- Exercise goal:
In the material beneath, how many lines contain the word "DVQLQESGGGLVQAGGSLRLSCAASGSFEIFQSSGWWRQAPGKEREFVARIWGKKIMWLADSVKGRFTISIDSAENTLALQMNRLKPEDTAVYYCFAIDDKDYWGQGTQVTVSS"? Give the count alone.

_ _ _ _

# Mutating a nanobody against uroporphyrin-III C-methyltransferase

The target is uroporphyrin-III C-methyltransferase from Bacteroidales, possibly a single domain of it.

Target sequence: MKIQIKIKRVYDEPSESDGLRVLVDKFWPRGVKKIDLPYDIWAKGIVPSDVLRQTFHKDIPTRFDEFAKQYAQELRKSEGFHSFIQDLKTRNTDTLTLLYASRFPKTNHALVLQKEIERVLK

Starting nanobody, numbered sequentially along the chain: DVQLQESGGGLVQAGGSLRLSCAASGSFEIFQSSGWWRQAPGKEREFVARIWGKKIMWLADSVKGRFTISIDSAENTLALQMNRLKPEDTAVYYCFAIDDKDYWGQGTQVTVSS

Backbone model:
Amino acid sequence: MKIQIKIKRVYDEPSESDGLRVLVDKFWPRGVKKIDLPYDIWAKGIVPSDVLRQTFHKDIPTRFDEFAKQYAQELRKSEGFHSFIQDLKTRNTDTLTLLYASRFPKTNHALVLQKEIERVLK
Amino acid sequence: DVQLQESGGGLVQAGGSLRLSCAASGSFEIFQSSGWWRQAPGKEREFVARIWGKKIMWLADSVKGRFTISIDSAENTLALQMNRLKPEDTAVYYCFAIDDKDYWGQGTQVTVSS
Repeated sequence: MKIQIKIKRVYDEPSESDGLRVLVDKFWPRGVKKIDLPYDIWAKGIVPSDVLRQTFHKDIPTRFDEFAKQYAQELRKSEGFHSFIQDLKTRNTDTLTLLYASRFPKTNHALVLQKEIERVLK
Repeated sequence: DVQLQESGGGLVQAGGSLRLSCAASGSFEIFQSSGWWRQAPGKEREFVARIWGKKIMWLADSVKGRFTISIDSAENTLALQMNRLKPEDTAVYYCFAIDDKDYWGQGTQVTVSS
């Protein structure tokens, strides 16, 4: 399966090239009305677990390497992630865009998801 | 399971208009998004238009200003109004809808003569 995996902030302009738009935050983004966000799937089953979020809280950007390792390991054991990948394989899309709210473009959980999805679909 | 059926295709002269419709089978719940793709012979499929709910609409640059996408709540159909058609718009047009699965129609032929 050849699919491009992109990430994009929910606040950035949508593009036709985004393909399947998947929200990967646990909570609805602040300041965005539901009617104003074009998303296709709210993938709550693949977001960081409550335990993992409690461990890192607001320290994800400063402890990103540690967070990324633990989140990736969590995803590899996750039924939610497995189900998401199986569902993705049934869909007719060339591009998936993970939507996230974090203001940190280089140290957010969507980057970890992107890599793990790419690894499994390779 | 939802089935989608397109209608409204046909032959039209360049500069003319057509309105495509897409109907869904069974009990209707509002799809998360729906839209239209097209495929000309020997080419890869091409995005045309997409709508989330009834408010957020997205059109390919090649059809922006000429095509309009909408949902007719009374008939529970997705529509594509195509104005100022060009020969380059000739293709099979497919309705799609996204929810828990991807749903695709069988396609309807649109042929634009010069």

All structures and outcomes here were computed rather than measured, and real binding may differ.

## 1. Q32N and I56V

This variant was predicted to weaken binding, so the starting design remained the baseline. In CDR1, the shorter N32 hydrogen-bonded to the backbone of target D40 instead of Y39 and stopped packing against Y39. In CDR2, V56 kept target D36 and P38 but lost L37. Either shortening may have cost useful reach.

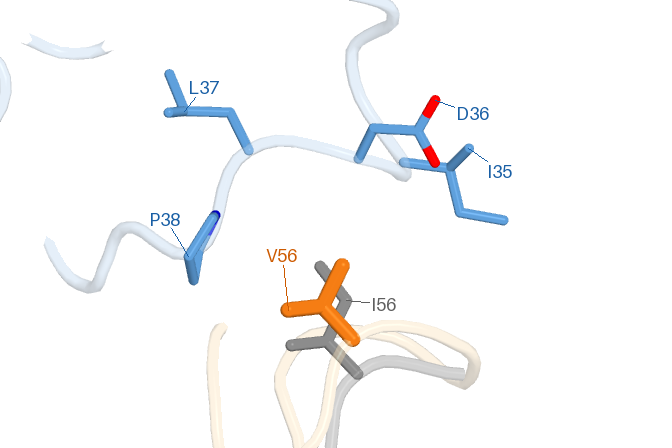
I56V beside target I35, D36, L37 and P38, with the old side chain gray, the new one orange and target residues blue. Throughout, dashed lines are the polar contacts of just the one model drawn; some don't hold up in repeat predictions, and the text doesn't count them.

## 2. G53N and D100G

_ _ _ _

- Answer for the task:
3